My wife said she’s leaving me because of my unhealthy obsession with gardening. I said, where’s this stemming from petal?
Chatting up a girl in a bar last night. She said “You are old enough to be my father!” I said “Let’s just say step-father, to make it legal”.
I’ve come up with a recipe for a new cocktail: 1 part Tequila; 1 part bleach and 1 part antifreeze. You should give it a try, it’s blinding.
One of my earliest memories is seeing my mum’s face through the oven door. We were playing hide and seek. She said “You’re getting warmer”.
I’ve got a goat that can only eat soft fruit. I herd it through the grape vine.
I’m not proud of the moment I walked out on my wife and two kids. I slipped on dog shit, smashed my face off a wall and woke up in the rose bush.
I’ve formed my own classic rock tribute band. All we do is play the same music over and over again. We’re called OCDC.
Some Chinese guy just called me to ask where he should deliver the 600 feet of shelving I’d allegedly ordered. I think it was a plank call.
TIP: Help stop movie piracy in cinemas. The next time you go to see a movie, stand up every ten minutes and shout ‘bollocks’ at the screen.
I realised a long time ago if you do the washing up badly you never get asked again. My wife has also learned the same trick with hand jobs.
I couldn’t sprint at school. I was more about patience and endurance. Which benefited me in the long run.
Life’s too short to remove a USB safely.
Just came from Buckfast Abbey where I met an overweight monk who told me the meaning of life. He was a deep, fat friar.
Last night I got drunk on alcoholic yoghurts. I was absolutely Mullered.
A new girl started at work. Gorgeous. Flirting with me like crazy. Thing is, I’m married, so do I do the right thing? Or tell her I’m married?
I said to girl in the NEC: “This is the place where Roxette are performing isn’t it?” She said “It must have been, love, but it’s over now”.
I was raised by just my mother because my father died when I was eight years old.

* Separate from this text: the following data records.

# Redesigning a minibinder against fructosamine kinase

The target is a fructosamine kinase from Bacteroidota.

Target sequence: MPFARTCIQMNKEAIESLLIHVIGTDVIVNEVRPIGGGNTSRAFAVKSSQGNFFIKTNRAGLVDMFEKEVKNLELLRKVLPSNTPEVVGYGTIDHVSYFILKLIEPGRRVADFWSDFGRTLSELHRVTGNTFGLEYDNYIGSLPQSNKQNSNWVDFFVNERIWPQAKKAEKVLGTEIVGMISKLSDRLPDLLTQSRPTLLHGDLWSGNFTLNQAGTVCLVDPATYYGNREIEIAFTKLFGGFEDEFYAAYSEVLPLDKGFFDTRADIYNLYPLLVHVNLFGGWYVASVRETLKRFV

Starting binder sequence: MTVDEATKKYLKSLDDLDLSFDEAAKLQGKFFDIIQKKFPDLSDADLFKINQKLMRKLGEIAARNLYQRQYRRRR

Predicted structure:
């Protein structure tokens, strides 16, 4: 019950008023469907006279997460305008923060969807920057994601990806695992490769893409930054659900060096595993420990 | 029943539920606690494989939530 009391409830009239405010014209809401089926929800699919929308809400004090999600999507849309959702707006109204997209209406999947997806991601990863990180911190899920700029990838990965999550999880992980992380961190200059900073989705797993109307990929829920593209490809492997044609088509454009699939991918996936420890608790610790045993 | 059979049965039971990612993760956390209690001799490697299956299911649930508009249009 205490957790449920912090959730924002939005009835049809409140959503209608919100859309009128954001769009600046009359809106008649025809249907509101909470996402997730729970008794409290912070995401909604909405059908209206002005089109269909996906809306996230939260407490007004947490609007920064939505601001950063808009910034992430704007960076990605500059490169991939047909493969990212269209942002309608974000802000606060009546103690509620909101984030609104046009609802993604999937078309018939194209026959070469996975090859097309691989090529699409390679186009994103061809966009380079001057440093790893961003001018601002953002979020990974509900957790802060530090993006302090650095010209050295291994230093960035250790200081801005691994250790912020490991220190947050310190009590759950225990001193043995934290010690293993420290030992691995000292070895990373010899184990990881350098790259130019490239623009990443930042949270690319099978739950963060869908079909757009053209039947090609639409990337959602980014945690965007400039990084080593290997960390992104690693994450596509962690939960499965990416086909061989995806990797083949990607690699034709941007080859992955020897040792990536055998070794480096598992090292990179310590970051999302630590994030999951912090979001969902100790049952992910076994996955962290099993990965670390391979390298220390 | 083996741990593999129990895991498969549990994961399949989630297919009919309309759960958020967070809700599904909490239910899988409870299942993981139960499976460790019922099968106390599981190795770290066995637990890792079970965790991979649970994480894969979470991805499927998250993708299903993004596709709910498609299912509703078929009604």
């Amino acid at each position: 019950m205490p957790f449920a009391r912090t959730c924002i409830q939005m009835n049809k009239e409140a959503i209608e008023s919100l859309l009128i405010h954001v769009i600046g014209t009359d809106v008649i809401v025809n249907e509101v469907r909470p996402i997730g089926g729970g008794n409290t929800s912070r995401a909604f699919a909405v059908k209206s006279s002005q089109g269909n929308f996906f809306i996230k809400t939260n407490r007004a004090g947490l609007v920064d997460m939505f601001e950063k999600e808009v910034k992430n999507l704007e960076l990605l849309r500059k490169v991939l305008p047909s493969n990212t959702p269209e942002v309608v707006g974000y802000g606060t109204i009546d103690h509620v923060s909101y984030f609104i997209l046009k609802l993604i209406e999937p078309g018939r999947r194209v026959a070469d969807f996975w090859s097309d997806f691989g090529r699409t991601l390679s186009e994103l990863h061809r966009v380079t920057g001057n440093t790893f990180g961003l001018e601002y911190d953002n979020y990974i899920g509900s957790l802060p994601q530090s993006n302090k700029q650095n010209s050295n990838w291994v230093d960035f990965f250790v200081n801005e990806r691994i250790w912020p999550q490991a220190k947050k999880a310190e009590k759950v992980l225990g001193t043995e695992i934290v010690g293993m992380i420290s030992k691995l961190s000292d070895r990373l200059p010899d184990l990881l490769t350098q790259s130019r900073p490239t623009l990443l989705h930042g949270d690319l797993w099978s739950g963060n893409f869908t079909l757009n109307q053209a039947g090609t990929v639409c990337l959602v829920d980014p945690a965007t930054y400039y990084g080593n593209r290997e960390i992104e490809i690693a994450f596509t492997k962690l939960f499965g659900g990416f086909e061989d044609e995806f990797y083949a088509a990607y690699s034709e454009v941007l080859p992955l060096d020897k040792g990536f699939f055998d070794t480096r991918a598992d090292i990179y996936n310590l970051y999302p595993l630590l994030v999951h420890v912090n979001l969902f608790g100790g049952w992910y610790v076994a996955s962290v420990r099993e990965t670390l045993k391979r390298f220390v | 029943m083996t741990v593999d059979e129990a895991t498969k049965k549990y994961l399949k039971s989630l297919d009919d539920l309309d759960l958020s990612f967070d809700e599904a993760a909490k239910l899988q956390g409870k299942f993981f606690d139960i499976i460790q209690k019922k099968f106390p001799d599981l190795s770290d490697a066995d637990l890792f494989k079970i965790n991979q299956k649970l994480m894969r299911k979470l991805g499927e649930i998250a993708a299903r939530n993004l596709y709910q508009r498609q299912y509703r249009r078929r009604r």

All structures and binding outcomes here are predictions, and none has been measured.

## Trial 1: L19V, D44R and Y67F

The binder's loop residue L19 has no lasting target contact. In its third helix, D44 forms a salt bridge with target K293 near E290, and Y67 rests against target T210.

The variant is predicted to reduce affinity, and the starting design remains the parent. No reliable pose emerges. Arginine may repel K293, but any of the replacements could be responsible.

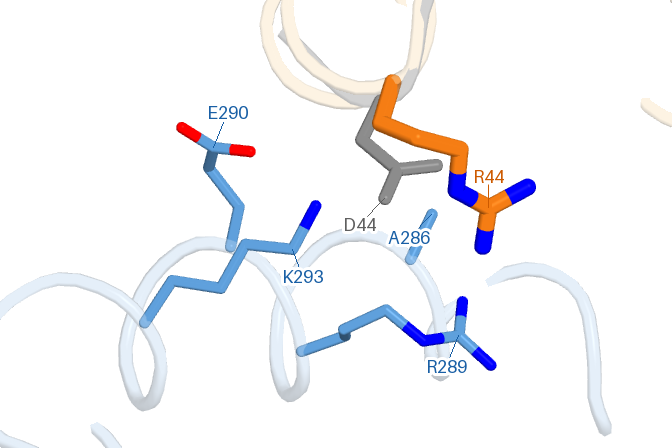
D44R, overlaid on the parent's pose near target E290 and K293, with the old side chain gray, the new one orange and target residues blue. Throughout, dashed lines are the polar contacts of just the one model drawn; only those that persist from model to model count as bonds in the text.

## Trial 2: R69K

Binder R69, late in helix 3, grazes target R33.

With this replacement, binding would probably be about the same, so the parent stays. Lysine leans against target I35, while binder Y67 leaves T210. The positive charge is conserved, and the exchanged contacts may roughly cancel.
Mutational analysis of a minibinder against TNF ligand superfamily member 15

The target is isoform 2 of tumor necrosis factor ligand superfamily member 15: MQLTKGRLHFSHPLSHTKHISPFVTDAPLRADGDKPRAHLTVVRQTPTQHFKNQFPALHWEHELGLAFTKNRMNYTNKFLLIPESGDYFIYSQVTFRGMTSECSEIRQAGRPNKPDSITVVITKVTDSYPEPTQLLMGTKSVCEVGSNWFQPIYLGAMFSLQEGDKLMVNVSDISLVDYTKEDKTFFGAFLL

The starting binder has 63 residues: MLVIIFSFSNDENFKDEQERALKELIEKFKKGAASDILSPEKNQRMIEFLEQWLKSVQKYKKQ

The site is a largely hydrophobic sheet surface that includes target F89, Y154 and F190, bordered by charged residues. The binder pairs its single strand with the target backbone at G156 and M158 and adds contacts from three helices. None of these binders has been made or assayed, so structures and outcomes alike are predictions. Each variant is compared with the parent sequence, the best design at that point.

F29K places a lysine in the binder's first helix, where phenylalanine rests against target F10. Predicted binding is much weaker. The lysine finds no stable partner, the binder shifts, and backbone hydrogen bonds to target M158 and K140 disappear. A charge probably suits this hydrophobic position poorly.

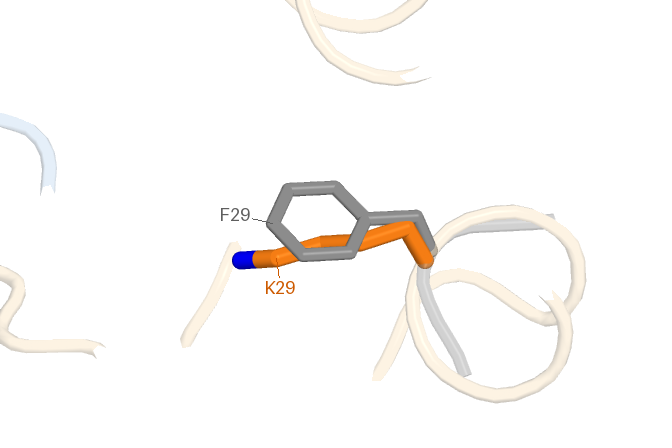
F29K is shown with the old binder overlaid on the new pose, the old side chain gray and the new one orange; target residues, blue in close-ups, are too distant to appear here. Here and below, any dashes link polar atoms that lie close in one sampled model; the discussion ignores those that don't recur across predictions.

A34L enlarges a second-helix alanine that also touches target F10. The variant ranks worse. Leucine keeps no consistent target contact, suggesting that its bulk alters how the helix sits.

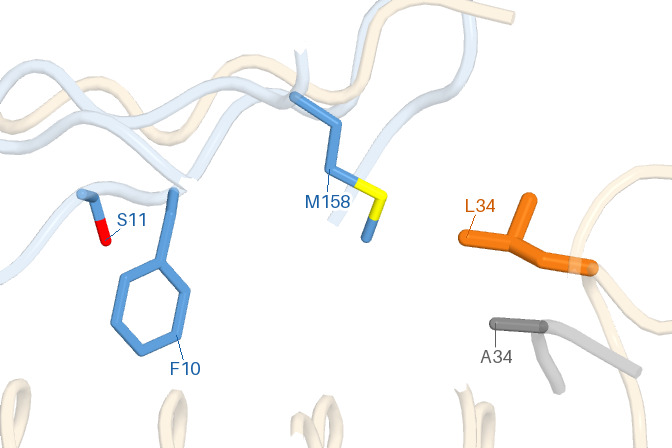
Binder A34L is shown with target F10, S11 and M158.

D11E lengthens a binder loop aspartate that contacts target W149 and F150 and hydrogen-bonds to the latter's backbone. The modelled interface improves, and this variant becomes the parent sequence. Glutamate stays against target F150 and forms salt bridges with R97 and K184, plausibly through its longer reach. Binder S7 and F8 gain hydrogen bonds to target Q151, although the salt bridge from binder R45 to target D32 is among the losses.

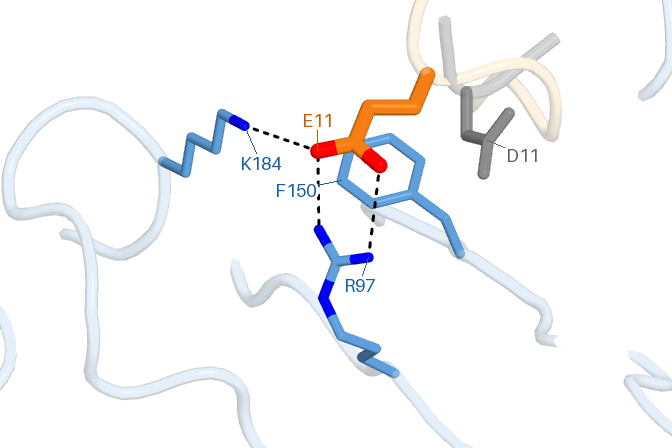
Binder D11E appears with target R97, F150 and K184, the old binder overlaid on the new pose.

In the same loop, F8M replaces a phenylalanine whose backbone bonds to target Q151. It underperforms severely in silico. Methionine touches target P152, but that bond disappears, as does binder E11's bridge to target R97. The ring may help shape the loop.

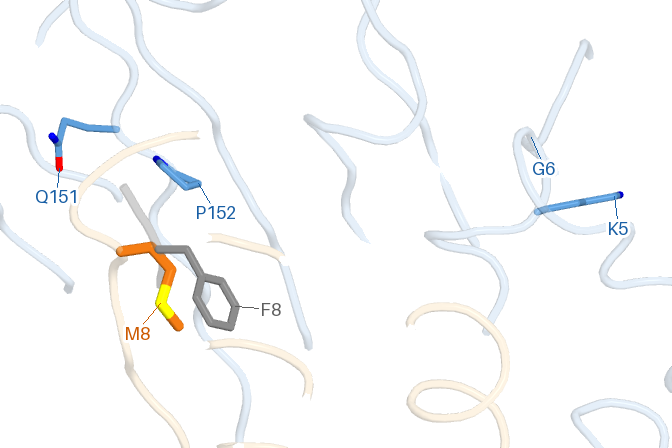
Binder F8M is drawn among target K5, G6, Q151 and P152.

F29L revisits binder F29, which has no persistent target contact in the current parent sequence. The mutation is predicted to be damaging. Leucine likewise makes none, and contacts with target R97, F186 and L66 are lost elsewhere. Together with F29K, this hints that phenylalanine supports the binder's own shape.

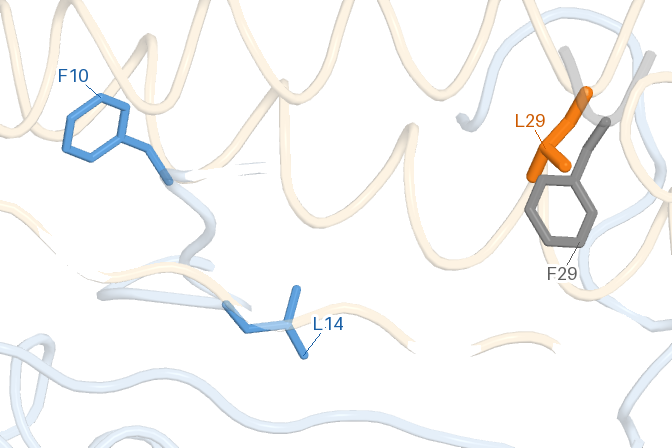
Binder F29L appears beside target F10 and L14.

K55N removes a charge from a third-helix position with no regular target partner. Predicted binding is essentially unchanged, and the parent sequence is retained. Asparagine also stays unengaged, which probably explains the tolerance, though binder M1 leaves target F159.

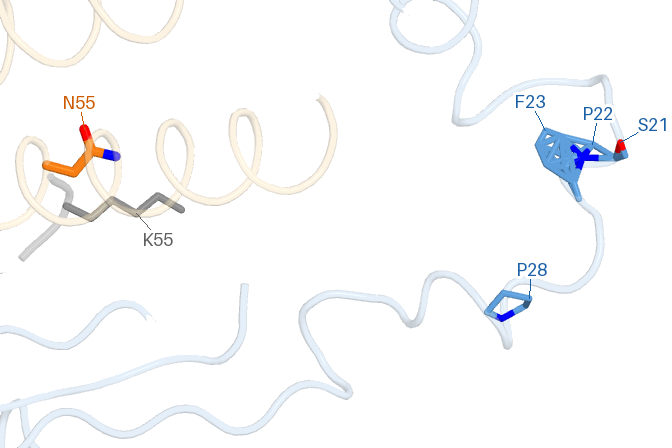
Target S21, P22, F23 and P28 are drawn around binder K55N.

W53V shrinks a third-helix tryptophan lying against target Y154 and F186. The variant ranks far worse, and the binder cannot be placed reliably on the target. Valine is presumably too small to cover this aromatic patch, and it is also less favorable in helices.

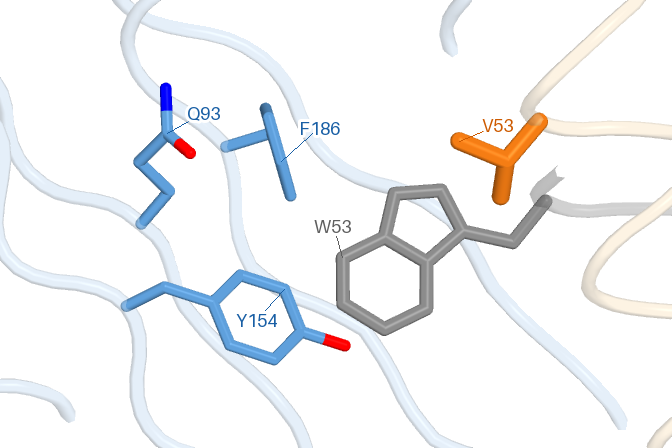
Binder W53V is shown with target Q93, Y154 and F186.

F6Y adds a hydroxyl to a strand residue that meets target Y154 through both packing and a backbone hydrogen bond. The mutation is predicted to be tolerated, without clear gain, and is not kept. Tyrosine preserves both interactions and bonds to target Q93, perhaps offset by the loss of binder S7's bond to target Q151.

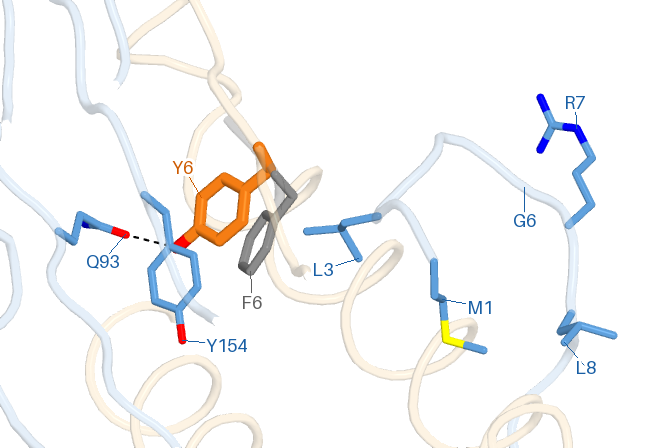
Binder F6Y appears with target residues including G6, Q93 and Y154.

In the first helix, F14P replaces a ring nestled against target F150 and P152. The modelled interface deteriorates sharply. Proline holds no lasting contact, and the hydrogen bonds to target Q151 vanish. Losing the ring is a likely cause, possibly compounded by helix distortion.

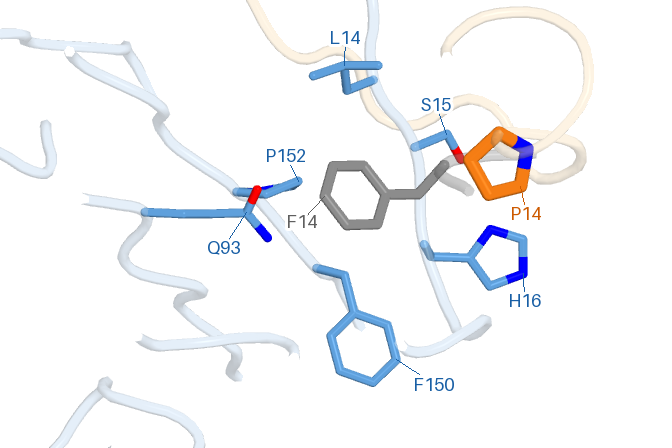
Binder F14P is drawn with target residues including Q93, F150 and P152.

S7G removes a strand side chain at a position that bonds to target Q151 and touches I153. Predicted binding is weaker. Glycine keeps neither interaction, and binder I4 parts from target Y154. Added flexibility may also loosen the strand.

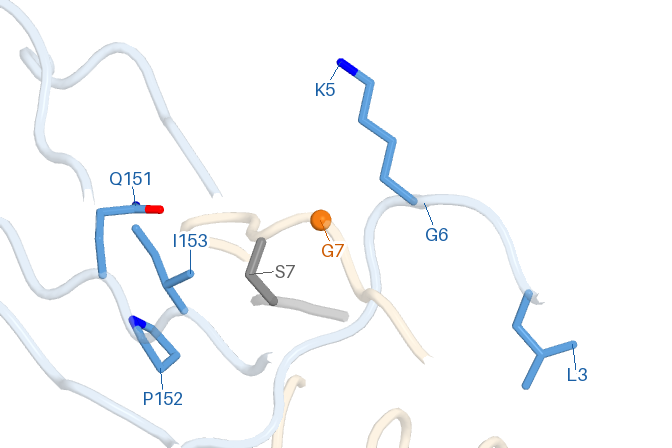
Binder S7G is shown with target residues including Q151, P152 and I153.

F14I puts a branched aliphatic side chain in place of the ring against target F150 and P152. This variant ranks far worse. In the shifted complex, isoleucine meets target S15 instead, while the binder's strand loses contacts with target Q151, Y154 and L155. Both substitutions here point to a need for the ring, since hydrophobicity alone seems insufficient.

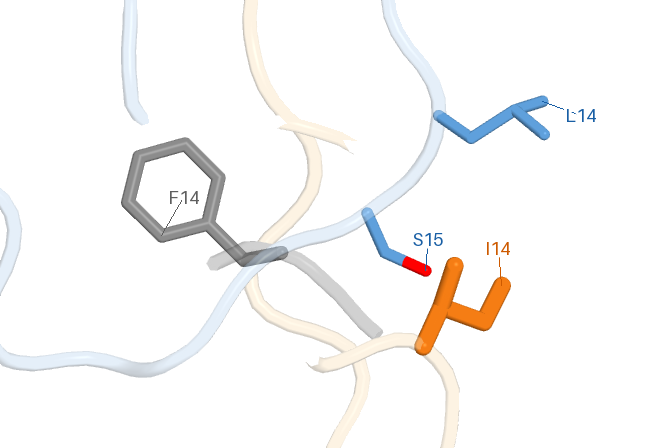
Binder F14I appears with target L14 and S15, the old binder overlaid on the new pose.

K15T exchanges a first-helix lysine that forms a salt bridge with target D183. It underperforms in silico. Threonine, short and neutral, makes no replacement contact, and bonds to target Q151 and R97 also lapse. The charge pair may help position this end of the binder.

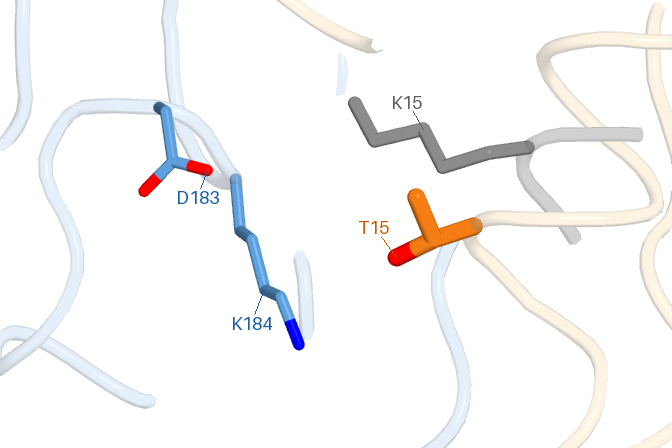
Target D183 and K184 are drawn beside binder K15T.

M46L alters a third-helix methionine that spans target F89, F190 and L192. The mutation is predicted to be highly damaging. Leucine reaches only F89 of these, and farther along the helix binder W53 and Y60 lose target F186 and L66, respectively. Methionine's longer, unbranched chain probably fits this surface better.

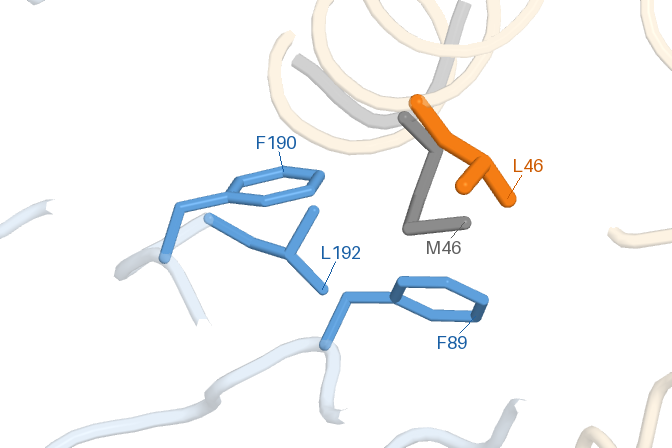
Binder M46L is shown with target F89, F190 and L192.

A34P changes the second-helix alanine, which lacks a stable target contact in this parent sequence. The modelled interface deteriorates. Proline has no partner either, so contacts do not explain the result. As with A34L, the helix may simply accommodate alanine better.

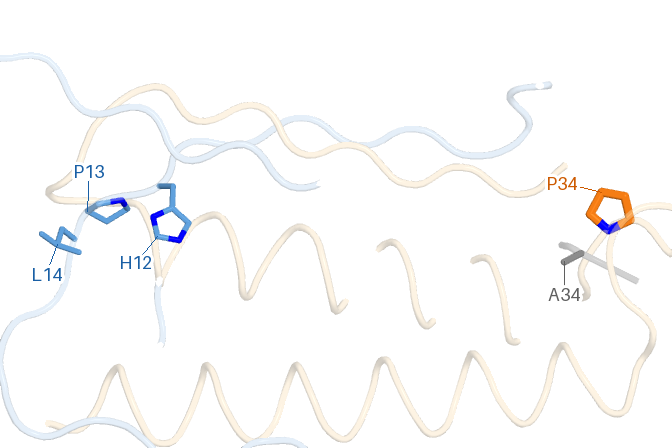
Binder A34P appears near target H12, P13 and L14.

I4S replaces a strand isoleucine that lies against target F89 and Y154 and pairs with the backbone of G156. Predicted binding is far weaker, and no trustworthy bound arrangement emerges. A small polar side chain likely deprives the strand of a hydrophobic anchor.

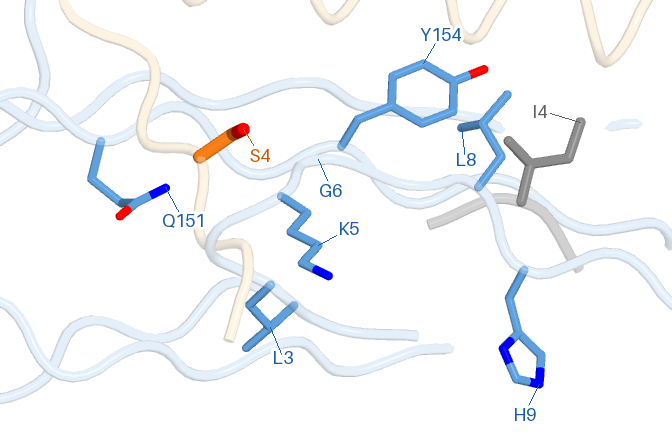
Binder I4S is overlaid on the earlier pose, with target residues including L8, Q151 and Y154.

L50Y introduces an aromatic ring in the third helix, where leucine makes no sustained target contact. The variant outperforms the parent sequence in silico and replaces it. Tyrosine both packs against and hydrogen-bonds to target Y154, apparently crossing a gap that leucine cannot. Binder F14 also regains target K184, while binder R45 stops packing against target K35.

At least, that’s what he told us in the letter.
I used to work in supermarket produce, which wasn’t exactly rocket salad.
At first I couldn’t believe that my Dad stole from his job as a lollipop man, but all the signs were there.
Ever since my best mate became a mime artist I haven’t heard a word from him.
My wife said to me this morning “How come you didn’t try to get your leg over when you came in last night?” I said “I was sober”.